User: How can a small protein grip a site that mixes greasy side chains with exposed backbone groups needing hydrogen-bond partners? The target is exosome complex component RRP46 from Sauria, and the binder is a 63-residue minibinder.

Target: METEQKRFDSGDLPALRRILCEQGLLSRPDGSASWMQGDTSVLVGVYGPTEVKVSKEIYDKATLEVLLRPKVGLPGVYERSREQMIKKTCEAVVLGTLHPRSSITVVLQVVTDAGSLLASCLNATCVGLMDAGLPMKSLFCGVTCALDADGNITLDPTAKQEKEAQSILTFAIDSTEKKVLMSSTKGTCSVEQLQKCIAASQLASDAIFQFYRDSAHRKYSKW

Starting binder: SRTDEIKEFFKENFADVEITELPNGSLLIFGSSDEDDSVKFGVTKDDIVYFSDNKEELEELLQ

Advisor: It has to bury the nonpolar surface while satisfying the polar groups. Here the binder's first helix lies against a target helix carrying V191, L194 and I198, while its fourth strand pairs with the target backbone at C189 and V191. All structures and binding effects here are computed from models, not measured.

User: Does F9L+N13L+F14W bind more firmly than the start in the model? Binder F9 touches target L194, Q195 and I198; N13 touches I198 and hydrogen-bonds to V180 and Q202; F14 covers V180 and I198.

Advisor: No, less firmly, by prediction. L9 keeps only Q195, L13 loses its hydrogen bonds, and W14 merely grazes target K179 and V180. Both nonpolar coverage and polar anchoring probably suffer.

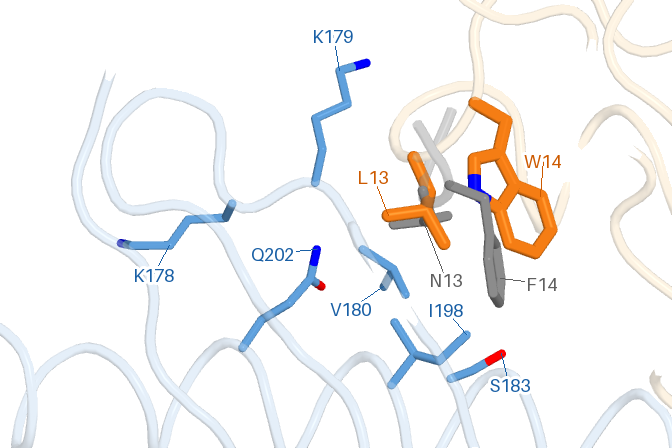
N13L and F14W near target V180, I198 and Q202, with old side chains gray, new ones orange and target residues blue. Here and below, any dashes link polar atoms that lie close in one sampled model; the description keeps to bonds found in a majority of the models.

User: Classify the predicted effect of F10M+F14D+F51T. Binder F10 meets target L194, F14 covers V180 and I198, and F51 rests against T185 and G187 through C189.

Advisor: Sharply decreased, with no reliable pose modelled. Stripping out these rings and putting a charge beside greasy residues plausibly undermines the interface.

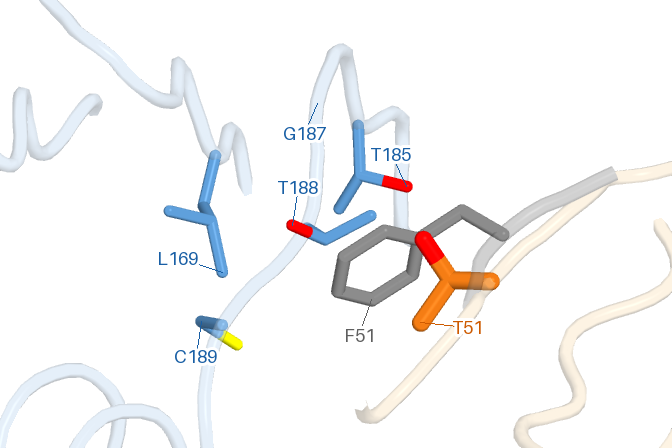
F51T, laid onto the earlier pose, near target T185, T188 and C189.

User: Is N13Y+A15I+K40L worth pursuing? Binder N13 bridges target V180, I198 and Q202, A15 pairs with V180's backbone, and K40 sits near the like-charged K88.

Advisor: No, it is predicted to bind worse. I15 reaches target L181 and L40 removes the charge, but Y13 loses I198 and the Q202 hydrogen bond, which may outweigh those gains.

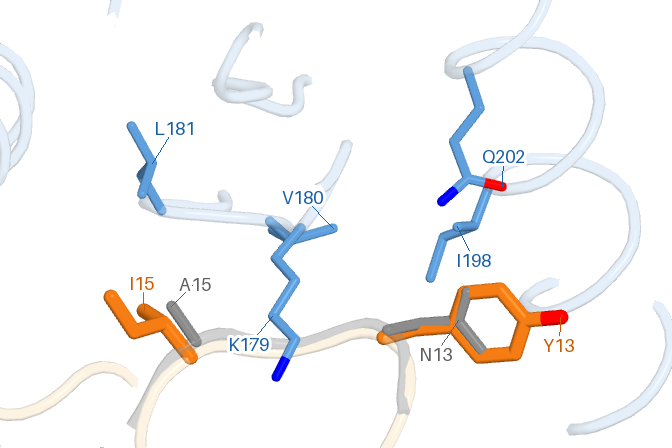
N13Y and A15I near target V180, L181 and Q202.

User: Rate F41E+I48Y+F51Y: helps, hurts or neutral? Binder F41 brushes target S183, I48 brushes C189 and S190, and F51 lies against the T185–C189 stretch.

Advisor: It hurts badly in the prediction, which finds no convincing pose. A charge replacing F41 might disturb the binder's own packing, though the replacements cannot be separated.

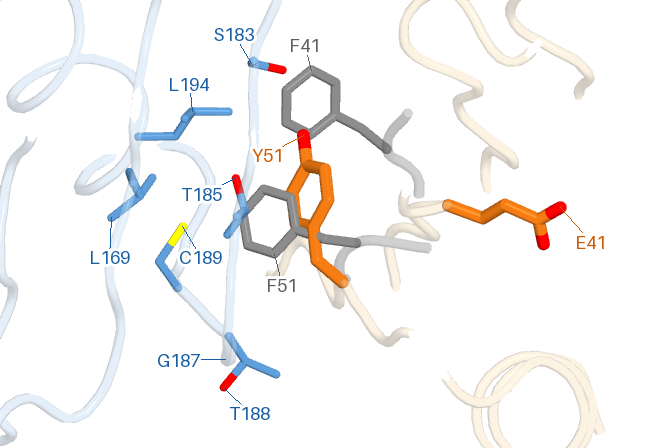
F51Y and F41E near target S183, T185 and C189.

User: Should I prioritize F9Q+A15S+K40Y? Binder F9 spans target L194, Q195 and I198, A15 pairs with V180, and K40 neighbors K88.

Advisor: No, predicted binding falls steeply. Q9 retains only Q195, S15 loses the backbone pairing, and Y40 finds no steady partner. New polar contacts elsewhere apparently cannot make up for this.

◇ ◇ ◇

Everything above from the line containing "User: Rate F41E+I48Y+F51Y: helps, hurts" down to the line containing "F51Y and F41E" is to be duplicated exactly, both lines included, and the pictures are to be omitted.

User: Rate F41E+I48Y+F51Y: helps, hurts or neutral? Binder F41 brushes target S183, I48 brushes C189 and S190, and F51 lies against the T185–C189 stretch.

Advisor: It hurts badly in the prediction, which finds no convincing pose. A charge replacing F41 might disturb the binder's own packing, though the replacements cannot be separated.

F51Y and F41E near target S183, T185 and C189.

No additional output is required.